Ian Morrison, from the watchdog group Friends of Canadian Broadcasting, has been vocal on the issue. “We recognize the threat posed by Harper could be the most serious peril the CBC has ever faced. Now is the time for all of us who love and depend on the CBC to stand up and be counted,” noted the FCB website.

The issue of the Harper Government’s agenda towards the CBC was recently taken up in a parliamentary debate, after the Heritage Minister was asked not to take his Parliamentary Secretary’s notion of cutting funding entirely. The motion was shot down and the issue remains on the table.

At a Standing Committee on Canadian Heritage hearing in November, the Parliamentary Secretary to the Minister of Canadian Heritage, Dean Del Mastro asked Corus Entertainment’s Gary Maavara whether the CBC should continue to receive funding from the Government. He made clear that he was not speaking on behalf of public policy, but was seeking Maavara’s advice on the issue.

“[…] We invest over a billion government dollars, as you know, into a stage, when in fact the private sector would not only make use of that stage… they have so many already, and reinvest all of those dollars into Canadian content,” said the Minister. He pointedly asked Maavara if he thought Canadian broadcasting should move towards the private sector and said that he envisions “major blockbuster films” being produced in Canada under a private system. “I see creators with so much talent. I see a world that is begging for good-quality content.”

While the Harper government seems keen on getting its way, an FCB poll recently showed that a majority of respondents think “[the Prime Minister] and the Conservative government are hostile to the CBC and would like to diminish public broadcasting in Canada,” and that his government has a hidden agenda that favours private corporate broadcasters.

A majority of respondents thought that “Canada’s level of public broadcaster funding is indicative of the federal government’s treatment of the cultural sector overall.”

Members expressed concern that the CBC is not receiving adequate funding and would like to see the budget increased.

Over 70 per cent said they believe “the CBC provides value for taxpayer money,” and over 60 per cent expressed concern that “recently announced cuts to the CBC budget will reduce the amount of local news and regional coverage.”

While the debate rages on in Parliament, over the airwaves and in the homes of Canadians, the CBC and Harper Government remain at loggerheads over whether publicly funded content is important.

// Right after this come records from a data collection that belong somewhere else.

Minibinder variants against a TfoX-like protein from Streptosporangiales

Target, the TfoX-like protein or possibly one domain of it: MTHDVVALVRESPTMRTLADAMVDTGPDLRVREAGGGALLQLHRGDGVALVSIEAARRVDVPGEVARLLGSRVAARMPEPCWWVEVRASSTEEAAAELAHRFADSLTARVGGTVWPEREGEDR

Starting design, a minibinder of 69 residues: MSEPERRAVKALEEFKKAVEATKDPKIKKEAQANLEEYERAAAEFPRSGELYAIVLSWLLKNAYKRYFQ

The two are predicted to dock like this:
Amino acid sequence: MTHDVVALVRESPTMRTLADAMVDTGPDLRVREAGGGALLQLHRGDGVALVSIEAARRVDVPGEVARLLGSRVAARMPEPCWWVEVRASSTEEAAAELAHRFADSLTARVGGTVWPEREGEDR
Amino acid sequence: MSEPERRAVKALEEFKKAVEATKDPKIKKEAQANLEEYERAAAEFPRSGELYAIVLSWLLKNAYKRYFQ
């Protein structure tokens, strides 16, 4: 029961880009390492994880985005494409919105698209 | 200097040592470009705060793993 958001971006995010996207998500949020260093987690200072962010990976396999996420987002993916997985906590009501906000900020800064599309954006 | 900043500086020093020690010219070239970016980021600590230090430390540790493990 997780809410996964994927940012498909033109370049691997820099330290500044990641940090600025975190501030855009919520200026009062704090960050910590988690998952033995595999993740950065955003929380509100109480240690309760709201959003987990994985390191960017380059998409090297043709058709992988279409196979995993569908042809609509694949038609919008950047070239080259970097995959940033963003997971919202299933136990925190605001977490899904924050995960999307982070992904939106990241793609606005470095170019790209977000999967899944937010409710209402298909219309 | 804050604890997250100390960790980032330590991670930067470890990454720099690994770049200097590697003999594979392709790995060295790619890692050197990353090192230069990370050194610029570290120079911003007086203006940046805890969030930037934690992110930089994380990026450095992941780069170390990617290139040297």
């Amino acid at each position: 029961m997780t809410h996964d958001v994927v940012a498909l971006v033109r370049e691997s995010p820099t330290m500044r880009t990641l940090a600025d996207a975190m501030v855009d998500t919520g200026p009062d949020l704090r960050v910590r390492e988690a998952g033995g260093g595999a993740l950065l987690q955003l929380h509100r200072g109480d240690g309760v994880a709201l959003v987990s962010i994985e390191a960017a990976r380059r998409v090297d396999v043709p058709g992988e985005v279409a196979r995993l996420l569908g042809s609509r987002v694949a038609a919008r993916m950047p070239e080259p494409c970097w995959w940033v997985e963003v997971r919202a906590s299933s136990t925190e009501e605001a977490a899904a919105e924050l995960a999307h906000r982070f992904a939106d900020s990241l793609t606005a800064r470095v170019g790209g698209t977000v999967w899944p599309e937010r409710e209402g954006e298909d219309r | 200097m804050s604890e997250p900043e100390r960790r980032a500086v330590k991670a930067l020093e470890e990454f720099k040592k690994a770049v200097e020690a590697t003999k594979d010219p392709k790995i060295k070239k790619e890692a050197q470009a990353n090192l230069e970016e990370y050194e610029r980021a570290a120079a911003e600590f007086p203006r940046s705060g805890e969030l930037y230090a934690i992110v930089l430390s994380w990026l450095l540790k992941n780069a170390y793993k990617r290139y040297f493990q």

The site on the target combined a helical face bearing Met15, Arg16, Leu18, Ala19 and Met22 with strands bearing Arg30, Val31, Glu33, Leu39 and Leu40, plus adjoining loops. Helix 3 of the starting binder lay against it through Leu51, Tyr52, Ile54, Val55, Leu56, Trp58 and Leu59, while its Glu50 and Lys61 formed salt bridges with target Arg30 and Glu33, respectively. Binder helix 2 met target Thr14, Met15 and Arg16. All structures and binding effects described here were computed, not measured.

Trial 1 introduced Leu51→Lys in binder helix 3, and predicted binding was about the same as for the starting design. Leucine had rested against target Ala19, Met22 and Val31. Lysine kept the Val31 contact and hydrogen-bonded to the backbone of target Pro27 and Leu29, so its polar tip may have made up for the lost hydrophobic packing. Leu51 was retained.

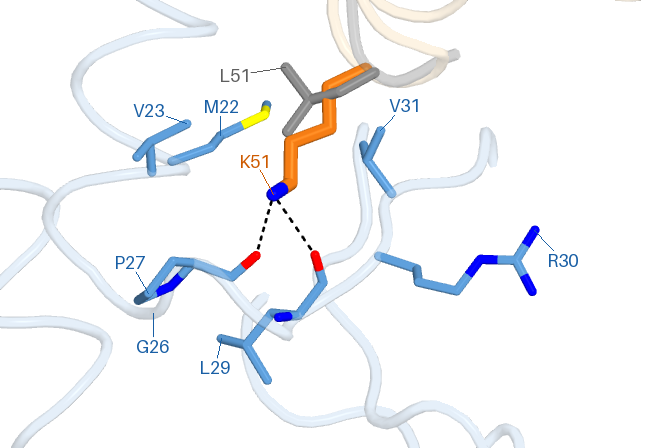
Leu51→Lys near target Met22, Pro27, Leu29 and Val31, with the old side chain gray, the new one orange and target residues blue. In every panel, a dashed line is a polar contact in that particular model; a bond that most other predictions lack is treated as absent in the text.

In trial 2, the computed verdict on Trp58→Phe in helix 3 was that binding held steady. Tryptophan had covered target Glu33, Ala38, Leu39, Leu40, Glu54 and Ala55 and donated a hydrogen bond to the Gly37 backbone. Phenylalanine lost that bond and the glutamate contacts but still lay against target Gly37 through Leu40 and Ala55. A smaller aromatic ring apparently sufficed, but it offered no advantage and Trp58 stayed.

Whether or not Harper’s increasingly tight grip around the neck of the CBC in one hand, contrasting his open support of Sun News on the other is paramount to censorship remains to be seen. One thing is for sure, there is a new kid on the block; he’s clean-cut, conservative and ready for a fight. The new kid has powerful friends behind him and is not afraid of playing dirty if it means getting his way.